| About this task |
Copy out every line of the listing in which "ATPase" appears.
Data to use START
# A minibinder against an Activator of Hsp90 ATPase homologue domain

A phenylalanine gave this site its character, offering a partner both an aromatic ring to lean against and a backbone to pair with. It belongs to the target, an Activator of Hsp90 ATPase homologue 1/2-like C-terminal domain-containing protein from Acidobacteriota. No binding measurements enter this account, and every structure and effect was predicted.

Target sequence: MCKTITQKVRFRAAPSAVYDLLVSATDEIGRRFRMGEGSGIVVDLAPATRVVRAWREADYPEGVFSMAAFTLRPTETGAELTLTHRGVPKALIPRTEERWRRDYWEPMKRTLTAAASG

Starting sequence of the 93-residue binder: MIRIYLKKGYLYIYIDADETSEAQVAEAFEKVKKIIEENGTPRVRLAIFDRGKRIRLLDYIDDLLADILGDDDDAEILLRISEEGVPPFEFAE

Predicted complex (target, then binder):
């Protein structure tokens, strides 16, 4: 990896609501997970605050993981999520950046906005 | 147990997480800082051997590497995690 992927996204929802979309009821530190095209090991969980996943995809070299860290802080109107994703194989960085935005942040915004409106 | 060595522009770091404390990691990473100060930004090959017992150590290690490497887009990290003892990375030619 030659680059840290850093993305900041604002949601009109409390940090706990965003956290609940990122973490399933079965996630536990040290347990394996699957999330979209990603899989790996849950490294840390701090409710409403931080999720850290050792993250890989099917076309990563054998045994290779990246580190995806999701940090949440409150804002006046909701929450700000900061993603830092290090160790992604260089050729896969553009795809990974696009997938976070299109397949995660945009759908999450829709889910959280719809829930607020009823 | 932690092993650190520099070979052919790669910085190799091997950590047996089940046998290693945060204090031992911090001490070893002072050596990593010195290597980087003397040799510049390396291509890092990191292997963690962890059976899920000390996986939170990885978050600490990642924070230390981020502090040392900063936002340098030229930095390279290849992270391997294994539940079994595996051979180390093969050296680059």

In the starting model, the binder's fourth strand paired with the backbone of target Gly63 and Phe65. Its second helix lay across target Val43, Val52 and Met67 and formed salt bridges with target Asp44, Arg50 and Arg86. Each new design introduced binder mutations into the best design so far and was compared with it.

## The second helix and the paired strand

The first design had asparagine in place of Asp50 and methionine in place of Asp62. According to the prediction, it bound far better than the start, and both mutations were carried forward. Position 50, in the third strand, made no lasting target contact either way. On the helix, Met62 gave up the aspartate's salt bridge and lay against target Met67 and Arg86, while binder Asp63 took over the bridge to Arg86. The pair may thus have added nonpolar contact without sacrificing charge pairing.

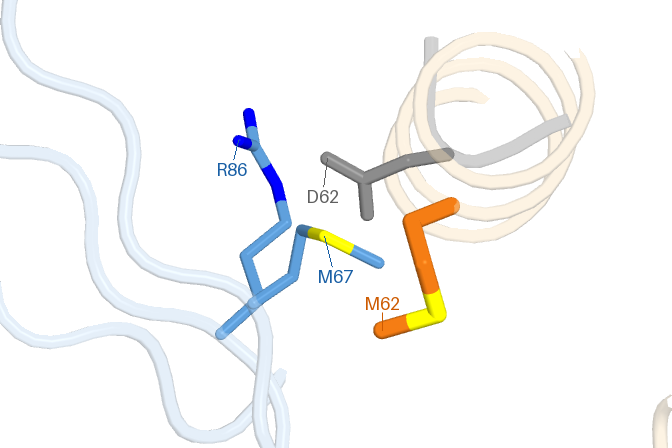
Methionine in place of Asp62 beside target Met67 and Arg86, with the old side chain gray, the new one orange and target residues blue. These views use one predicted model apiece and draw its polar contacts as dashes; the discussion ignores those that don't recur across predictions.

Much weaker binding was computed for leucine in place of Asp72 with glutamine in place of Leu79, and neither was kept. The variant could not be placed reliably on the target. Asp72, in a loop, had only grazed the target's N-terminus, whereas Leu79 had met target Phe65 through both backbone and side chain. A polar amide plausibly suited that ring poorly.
Data to use END
| Task answer |
# A minibinder against an Activator of Hsp90 ATPase homologue domain
A phenylalanine gave this site its character, offering a partner both an aromatic ring to lean against and a backbone to pair with. It belongs to the target, an Activator of Hsp90 ATPase homologue 1/2-like C-terminal domain-containing protein from Acidobacteriota. No binding measurements enter this account, and every structure and effect was predicted.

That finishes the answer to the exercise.